Feit is dat de N-VA zich als Belgische beleidspartij heeft gepositioneerd, op de markt heeft gezet, een diep sérieux uitstraalt, inderdaad de volkspartij is geworden, op een on-Vlaamse manier blijk geeft van machtsbewustzijn en voortdurend de coalitiepartners het nakijken geeft (cf Wouter Bekes eigenste noodtoestand nadat hij de noodtoestand van N-VA had afgeschoten). Met andere woorden: N-VA staat klaar om een van beide wegen uit te diepen, die van Frans Van Cauwelaert, of die van het confederalisme. En geen belgicist die er tevreden mee kan zijn. Vandaar de telkens hernieuwde perversiteit van de aanvallen op deze partij, niet zozeer vanuit andere partijen, maar vanuit de correcte media. Met nog andere woorden: het communautaire gaat nooit weg, is nooit weggeweest.

Tot zover mijn snelle gedachten, vorige week.

Maar toen was ik al een paar uur geen prominente stem in de Vlaamse Beweging meer.

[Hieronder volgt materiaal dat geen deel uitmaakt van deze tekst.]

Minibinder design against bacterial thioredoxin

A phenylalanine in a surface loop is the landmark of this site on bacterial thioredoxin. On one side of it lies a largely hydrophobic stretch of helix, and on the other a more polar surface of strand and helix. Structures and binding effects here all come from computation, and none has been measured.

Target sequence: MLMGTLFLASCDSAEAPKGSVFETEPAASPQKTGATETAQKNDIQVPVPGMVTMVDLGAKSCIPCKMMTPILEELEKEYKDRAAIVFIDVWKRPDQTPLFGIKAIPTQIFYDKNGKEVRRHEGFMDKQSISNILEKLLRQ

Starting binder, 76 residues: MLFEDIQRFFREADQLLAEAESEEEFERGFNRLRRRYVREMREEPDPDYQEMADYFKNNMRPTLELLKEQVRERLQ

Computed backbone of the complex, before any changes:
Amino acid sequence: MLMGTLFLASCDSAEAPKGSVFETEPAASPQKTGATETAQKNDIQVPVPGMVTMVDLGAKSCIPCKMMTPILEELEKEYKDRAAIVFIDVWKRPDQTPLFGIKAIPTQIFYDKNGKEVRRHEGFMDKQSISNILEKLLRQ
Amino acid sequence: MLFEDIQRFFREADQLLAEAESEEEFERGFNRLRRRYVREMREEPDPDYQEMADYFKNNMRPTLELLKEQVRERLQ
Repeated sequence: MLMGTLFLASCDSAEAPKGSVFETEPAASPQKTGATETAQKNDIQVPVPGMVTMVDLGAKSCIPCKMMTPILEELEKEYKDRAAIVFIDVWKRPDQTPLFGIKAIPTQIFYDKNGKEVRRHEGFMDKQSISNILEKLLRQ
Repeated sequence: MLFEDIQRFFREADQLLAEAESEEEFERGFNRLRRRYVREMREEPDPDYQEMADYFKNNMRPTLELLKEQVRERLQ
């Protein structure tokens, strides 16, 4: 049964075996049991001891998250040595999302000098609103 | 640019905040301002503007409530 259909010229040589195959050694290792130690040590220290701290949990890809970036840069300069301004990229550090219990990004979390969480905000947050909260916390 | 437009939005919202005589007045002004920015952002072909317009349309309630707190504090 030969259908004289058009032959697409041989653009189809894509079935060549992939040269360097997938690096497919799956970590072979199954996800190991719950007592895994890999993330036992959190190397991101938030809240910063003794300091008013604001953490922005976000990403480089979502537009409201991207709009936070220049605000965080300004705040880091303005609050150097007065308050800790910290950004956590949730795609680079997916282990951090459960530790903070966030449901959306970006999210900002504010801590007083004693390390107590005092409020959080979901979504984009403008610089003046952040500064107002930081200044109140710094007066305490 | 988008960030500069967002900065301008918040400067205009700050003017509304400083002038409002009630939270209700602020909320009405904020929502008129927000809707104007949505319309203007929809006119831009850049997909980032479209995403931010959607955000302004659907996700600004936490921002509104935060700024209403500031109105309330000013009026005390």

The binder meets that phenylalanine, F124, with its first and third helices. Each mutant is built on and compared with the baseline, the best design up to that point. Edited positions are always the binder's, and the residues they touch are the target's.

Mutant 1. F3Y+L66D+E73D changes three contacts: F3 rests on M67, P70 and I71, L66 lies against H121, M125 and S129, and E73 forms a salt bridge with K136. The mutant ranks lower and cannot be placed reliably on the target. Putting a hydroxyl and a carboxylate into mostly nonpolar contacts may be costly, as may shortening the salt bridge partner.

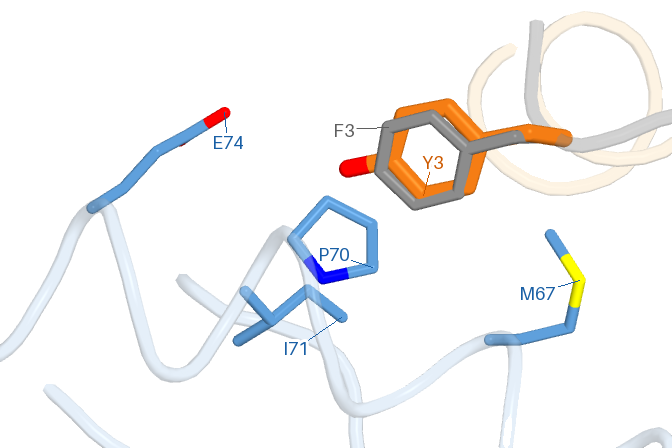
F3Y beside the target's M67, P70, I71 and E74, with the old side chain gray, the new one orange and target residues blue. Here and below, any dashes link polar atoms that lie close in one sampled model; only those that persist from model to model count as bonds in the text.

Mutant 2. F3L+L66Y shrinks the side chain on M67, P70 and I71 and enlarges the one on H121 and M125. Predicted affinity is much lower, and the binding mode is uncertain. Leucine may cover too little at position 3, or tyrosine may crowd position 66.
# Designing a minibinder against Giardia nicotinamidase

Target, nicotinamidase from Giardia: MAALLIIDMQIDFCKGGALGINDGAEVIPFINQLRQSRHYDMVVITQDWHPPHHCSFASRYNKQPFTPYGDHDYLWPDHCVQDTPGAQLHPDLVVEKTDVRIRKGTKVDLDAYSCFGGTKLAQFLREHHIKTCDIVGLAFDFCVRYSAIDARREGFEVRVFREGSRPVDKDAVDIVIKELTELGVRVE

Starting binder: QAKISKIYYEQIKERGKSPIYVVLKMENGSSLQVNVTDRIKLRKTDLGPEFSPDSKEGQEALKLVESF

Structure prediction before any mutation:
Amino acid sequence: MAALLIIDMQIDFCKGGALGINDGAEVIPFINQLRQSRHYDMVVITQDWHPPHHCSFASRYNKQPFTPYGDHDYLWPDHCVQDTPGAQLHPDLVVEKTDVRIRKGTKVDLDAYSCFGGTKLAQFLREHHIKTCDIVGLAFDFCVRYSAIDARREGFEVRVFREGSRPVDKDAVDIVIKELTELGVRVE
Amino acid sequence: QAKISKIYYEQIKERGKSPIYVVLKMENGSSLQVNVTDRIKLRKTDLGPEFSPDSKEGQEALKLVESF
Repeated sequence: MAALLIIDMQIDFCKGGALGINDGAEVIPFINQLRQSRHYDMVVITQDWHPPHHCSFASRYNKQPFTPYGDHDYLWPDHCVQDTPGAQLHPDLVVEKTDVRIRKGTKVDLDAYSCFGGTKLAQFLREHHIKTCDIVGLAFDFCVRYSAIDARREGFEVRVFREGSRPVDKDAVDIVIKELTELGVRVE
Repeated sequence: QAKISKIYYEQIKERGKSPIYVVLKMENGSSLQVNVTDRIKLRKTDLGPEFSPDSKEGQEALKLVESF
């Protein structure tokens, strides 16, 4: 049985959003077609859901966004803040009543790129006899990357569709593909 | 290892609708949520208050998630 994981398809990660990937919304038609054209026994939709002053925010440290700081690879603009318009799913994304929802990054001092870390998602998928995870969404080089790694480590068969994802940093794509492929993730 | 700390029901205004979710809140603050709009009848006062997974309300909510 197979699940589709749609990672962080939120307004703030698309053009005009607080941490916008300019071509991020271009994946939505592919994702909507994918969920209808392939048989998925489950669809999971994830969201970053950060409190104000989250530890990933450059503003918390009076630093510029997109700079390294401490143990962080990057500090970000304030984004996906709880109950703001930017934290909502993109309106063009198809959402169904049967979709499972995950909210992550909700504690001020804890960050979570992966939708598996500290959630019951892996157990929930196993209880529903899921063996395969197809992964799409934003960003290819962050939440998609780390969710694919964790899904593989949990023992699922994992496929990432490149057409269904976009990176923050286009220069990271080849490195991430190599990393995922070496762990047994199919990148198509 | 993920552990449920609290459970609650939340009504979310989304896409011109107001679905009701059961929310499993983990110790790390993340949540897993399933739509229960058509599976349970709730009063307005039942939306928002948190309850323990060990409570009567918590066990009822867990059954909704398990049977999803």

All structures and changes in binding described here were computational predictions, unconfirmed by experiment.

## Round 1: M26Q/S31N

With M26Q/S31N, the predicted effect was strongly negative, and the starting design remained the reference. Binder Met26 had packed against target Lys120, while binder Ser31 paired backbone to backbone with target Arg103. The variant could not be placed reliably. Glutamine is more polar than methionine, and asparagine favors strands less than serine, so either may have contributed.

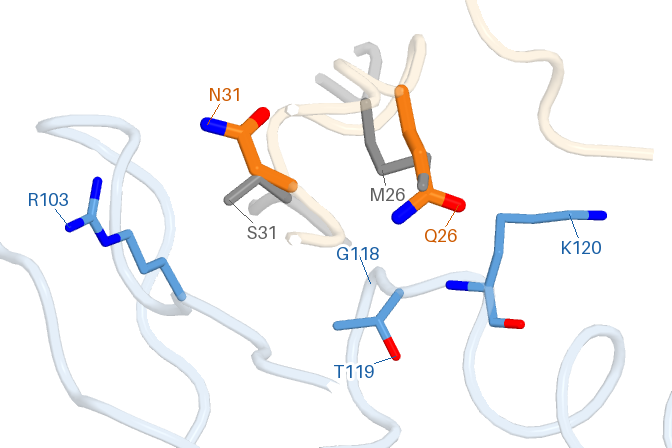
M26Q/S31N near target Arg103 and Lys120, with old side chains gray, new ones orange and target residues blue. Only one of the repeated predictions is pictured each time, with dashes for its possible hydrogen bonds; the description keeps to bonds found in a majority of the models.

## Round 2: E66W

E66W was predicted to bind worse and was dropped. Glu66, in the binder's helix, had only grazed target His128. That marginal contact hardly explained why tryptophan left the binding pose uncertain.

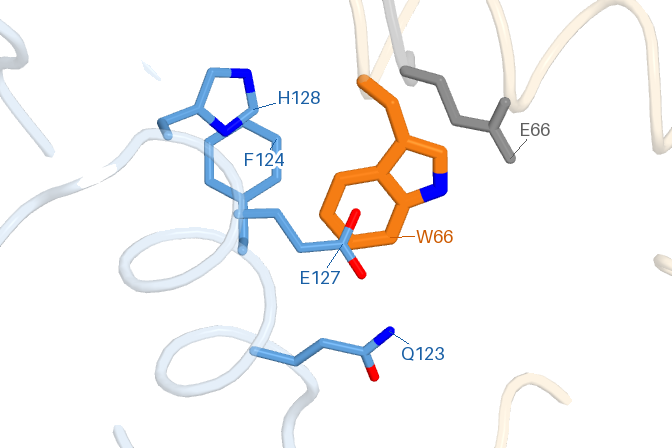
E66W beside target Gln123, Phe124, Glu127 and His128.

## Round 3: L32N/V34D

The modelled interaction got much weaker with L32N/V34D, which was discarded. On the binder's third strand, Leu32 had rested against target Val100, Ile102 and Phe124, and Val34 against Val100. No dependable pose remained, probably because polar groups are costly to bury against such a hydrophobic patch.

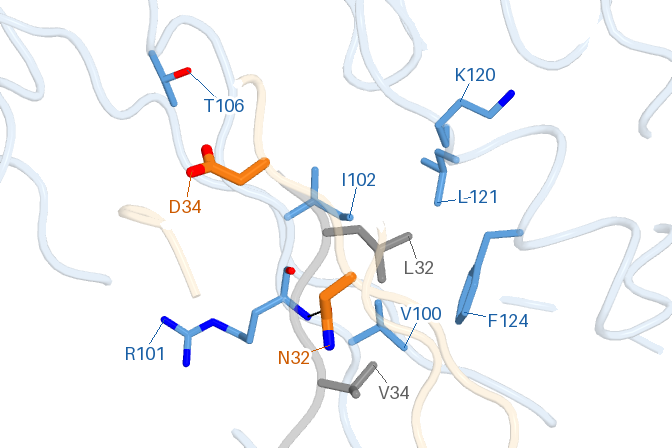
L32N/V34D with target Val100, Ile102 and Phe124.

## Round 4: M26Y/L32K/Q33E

Jean-Pierre Rondas was tot 2011 radiomaker bij Klara (VRT) met de interviewprogramma’s Wereldbeeld en Rondas. Publiceerde 'Rondas’ Wereldbeeldenboek' (2006). Als stichtend lid van de Gravensteengroep redigeerde hij 'Land op de tweesprong. Manifesten ter ontgrendeling van Vlaanderen' (2012). In 2014 verscheen 'De hulpelozen van de macht'.